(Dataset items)
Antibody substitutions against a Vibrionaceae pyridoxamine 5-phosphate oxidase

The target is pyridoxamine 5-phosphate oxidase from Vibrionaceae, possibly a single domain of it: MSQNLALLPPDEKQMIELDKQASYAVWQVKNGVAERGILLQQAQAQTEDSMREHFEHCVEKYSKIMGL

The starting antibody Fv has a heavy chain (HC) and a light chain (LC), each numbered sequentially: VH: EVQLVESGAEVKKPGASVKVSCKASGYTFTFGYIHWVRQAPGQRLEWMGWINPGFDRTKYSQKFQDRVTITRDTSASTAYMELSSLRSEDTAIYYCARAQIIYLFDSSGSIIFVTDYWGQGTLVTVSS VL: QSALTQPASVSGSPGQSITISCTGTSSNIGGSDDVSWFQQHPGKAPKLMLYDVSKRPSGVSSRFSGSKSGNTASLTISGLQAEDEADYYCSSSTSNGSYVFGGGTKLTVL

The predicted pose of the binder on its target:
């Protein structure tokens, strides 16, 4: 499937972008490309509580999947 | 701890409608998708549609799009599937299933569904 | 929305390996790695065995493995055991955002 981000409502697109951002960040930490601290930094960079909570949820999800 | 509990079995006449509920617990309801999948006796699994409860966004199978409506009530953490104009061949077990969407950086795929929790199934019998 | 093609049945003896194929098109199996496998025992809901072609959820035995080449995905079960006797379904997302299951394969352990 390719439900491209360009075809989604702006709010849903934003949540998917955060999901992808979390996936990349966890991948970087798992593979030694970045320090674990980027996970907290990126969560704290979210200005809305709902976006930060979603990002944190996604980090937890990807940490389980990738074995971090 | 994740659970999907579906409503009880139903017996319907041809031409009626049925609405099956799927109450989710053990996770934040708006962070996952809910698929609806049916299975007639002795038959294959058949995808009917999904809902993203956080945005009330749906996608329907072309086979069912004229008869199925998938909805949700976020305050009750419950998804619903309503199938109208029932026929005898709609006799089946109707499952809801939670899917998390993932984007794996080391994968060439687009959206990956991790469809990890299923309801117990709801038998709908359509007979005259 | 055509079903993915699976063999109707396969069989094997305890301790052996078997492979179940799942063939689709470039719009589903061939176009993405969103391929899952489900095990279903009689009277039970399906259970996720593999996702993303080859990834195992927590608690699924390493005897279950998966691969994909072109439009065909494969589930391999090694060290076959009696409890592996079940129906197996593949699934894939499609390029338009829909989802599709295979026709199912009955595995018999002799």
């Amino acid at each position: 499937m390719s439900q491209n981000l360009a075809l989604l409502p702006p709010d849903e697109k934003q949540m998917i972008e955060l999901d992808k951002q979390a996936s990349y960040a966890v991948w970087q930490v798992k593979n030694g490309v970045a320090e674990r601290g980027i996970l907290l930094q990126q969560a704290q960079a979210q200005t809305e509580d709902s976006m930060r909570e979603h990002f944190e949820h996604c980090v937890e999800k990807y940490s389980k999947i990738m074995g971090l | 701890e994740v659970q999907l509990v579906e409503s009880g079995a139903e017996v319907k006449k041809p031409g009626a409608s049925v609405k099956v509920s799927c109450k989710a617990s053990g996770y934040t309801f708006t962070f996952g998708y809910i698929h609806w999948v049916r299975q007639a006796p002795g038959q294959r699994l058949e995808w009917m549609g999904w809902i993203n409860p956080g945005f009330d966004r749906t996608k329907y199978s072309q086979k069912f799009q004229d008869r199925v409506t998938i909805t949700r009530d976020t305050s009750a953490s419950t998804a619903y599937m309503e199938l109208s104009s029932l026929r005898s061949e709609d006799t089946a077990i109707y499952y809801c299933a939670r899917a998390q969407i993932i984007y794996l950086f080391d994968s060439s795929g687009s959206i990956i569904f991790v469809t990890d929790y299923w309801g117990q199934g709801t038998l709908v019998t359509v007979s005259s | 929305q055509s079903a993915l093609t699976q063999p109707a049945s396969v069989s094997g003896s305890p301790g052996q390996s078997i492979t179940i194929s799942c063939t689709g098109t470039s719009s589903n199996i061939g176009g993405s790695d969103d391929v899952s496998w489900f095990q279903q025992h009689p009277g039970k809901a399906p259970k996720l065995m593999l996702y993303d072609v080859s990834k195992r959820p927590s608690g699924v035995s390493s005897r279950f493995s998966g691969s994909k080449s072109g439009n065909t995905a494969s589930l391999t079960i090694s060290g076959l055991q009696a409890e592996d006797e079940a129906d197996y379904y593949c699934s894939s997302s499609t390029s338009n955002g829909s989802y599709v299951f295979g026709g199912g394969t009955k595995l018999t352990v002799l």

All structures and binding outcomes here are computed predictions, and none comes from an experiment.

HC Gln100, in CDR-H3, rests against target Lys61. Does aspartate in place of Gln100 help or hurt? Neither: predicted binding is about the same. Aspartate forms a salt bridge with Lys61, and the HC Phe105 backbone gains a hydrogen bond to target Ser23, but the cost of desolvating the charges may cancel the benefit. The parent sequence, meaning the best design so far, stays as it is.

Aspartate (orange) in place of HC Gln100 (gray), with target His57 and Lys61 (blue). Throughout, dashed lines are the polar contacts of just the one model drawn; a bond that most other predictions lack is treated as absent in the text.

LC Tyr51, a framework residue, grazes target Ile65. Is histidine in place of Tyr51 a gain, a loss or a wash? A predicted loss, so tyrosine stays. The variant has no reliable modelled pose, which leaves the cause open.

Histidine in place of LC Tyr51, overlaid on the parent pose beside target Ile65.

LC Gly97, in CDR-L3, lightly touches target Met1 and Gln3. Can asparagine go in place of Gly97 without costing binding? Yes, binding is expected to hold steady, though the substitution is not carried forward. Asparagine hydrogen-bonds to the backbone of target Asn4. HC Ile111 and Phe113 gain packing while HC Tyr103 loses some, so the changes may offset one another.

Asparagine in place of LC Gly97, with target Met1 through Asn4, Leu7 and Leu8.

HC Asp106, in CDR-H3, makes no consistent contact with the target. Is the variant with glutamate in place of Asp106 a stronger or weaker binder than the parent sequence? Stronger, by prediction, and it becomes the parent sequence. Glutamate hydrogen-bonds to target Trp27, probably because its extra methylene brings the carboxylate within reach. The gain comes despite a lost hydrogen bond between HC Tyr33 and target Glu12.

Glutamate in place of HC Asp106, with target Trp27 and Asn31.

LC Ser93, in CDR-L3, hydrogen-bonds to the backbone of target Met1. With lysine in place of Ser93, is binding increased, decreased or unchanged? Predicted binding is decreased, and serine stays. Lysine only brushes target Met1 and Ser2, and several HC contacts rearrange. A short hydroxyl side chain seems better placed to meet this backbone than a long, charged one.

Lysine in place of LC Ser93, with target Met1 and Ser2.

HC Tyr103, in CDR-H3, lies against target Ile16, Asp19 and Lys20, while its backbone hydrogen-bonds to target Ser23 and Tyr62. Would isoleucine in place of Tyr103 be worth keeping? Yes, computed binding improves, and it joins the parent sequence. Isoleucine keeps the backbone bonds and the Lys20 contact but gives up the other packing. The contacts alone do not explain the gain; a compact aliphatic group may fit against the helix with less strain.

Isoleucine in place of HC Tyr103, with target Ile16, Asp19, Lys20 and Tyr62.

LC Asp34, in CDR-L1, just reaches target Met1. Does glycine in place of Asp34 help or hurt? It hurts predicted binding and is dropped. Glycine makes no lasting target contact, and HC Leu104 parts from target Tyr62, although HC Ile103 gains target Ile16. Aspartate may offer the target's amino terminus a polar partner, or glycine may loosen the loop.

## Directions for this task
Every line that holds the string "computed" must be copied from the records above.

## Response area
All structures and binding outcomes here are computed predictions, and none comes from an experiment.
HC Tyr103, in CDR-H3, lies against target Ile16, Asp19 and Lys20, while its backbone hydrogen-bonds to target Ser23 and Tyr62. Would isoleucine in place of Tyr103 be worth keeping? Yes, computed binding improves, and it joins the parent sequence. Isoleucine keeps the backbone bonds and the Lys20 contact but gives up the other packing. The contacts alone do not explain the gain; a compact aliphatic group may fit against the helix with less strain.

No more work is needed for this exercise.